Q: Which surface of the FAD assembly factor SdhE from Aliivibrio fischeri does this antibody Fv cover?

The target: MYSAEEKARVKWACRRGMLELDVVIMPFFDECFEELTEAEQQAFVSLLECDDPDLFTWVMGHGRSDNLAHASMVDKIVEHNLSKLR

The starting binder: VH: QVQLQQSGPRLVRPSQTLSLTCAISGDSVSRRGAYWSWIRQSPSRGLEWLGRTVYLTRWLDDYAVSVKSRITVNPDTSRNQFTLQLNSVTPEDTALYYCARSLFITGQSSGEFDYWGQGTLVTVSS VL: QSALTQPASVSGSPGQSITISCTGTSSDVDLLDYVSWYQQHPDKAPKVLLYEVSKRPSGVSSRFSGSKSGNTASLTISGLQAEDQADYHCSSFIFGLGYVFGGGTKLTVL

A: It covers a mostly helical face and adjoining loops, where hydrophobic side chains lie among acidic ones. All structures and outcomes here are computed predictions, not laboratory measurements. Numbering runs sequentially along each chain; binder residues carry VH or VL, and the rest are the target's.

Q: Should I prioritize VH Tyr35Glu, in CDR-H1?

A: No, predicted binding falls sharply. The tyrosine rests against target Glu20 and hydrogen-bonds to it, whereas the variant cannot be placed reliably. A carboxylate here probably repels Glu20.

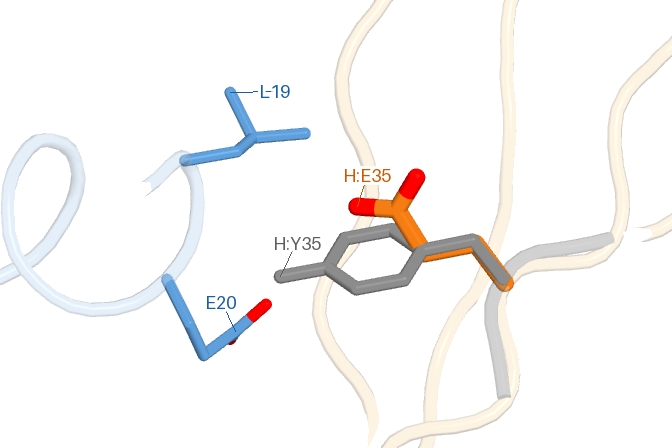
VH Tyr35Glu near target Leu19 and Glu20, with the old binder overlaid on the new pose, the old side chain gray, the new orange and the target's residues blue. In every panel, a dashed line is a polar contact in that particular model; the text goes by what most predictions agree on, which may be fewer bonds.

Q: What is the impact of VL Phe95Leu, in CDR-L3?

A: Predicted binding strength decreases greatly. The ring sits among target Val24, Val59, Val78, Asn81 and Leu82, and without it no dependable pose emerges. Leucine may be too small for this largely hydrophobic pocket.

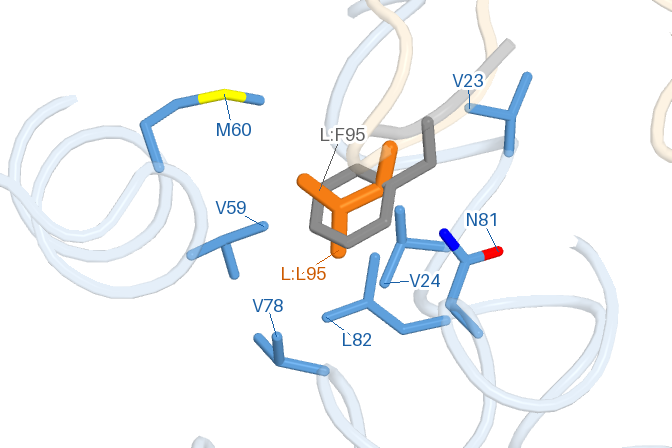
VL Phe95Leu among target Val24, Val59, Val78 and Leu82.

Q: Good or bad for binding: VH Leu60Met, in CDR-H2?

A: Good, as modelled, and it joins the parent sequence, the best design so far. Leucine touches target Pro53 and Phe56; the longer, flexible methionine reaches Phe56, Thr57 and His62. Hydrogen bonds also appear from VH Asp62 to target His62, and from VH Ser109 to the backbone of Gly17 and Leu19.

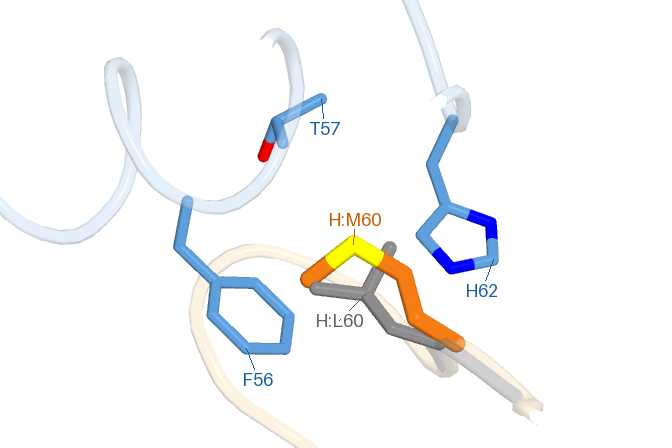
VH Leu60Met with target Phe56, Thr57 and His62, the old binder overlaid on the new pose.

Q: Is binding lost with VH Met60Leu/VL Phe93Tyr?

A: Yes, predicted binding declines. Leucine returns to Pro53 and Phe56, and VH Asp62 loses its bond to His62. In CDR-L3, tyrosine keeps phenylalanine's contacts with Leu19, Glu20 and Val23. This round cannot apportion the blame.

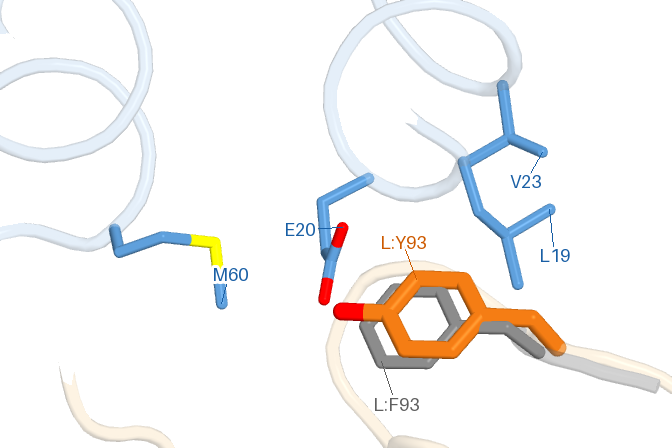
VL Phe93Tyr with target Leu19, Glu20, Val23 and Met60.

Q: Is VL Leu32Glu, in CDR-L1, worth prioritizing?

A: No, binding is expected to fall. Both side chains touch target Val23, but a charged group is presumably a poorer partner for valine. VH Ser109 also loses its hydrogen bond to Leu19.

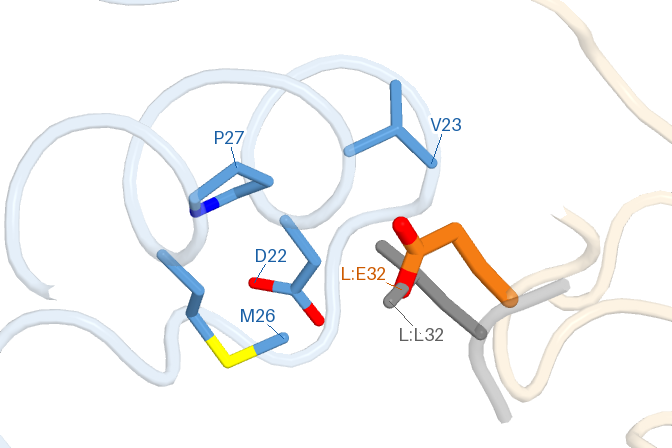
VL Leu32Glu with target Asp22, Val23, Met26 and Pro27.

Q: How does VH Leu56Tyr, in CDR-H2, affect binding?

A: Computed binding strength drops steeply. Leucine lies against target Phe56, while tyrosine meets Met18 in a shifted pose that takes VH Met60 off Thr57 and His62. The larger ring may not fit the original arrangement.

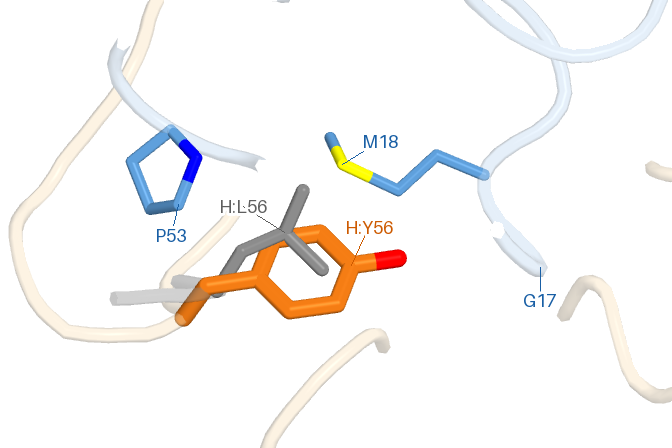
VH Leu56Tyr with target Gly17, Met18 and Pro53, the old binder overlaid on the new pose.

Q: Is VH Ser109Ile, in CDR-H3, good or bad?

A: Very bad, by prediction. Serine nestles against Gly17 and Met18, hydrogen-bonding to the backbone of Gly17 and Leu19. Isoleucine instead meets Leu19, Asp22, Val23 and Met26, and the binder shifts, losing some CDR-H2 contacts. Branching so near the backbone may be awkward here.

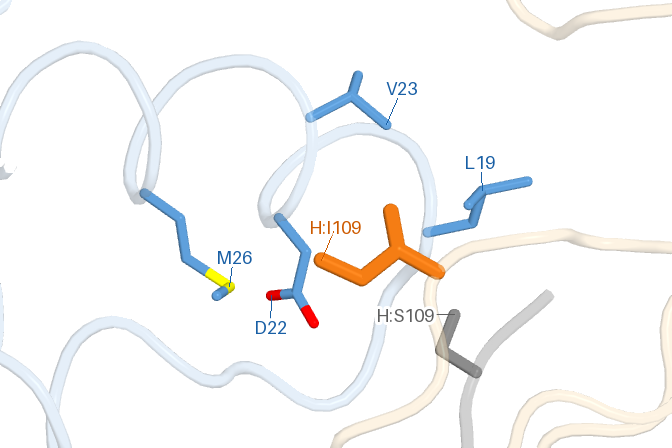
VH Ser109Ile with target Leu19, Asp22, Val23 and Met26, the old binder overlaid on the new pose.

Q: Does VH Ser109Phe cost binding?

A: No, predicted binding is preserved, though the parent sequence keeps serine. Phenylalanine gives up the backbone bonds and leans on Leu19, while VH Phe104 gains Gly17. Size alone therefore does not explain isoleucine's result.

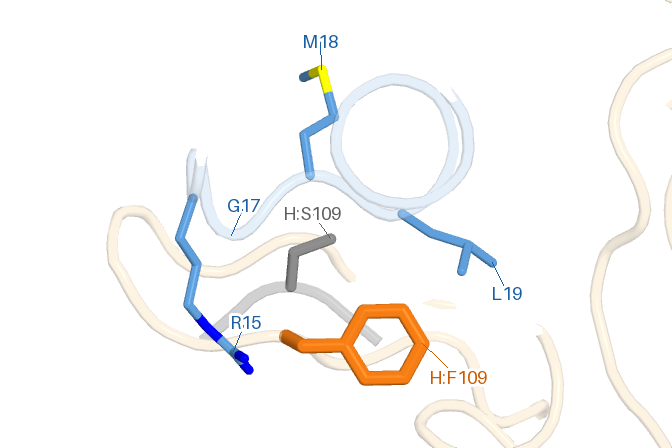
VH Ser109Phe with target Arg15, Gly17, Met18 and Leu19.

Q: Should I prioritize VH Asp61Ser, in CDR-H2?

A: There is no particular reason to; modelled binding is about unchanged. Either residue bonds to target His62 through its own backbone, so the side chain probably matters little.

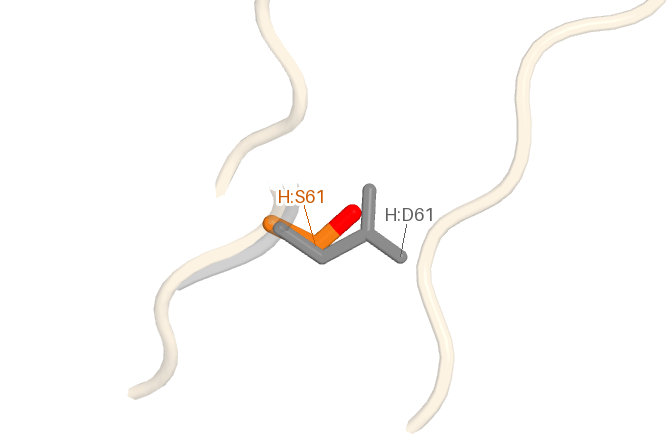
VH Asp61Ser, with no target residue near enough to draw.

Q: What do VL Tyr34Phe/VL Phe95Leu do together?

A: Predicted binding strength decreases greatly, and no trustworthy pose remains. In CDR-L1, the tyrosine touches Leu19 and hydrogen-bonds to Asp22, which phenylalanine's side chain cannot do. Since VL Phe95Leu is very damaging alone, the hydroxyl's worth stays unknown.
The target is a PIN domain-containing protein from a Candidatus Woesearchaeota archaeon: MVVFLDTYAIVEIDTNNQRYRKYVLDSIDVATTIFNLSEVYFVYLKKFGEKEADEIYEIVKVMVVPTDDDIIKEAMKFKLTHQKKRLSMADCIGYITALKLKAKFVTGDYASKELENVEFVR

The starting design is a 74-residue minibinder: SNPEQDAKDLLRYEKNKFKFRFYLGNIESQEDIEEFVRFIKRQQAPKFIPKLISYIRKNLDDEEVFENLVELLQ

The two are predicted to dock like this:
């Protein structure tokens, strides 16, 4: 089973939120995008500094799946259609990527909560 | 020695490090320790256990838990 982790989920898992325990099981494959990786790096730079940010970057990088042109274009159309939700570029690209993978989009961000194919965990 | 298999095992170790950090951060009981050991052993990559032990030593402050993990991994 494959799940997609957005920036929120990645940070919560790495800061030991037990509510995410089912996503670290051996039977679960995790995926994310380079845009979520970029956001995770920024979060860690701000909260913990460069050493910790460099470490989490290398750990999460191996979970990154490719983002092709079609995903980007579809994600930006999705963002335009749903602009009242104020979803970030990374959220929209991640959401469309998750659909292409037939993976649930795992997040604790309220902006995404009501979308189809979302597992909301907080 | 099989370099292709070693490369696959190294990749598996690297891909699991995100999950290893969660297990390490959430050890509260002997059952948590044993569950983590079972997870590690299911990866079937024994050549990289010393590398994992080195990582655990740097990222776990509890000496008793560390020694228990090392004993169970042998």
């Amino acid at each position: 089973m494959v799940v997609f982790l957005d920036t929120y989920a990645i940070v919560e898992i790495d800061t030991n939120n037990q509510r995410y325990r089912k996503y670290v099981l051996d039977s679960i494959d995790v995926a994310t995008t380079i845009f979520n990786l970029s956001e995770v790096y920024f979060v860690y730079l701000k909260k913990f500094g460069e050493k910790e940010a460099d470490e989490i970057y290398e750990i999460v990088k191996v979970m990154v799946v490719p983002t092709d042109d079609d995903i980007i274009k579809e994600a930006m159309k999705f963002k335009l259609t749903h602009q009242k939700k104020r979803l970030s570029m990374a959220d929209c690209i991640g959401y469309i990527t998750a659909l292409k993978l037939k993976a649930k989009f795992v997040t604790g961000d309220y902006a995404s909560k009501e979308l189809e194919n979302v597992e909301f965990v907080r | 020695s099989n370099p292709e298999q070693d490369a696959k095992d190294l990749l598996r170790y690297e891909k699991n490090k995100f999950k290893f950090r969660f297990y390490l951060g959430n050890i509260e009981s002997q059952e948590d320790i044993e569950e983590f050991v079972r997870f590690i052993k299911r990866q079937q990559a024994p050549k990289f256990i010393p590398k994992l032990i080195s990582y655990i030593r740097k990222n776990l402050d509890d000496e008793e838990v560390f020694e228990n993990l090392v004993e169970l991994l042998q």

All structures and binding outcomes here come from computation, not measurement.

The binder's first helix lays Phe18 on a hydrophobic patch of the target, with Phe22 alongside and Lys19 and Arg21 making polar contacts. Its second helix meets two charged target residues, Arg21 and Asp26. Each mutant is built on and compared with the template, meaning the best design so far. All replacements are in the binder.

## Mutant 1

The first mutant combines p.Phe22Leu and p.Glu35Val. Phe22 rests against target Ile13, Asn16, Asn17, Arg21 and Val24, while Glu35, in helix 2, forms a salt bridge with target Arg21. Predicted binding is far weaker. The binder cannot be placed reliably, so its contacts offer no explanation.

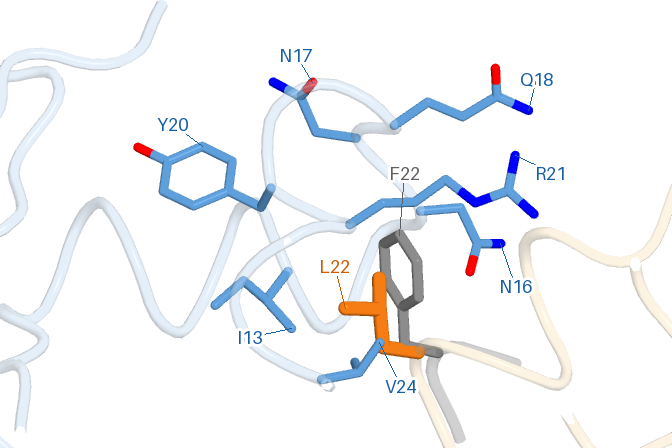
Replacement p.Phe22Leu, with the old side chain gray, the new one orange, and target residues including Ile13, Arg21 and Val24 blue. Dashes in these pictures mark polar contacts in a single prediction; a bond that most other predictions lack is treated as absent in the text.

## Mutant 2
....................
Wherever the string "backbone" turns up in the material, copy the whole line.

**Reply**
A: Good, as modelled, and it joins the parent sequence, the best design so far. Leucine touches target Pro53 and Phe56; the longer, flexible methionine reaches Phe56, Thr57 and His62. Hydrogen bonds also appear from VH Asp62 to target His62, and from VH Ser109 to the backbone of Gly17 and Leu19.
A: Very bad, by prediction. Serine nestles against Gly17 and Met18, hydrogen-bonding to the backbone of Gly17 and Leu19. Isoleucine instead meets Leu19, Asp22, Val23 and Met26, and the binder shifts, losing some CDR-H2 contacts. Branching so near the backbone may be awkward here.
A: No, predicted binding is preserved, though the parent sequence keeps serine. Phenylalanine gives up the backbone bonds and leans on Leu19, while VH Phe104 gains Gly17. Size alone therefore does not explain isoleucine's result.
A: There is no particular reason to; modelled binding is about unchanged. Either residue bonds to target His62 through its own backbone, so the side chain probably matters little.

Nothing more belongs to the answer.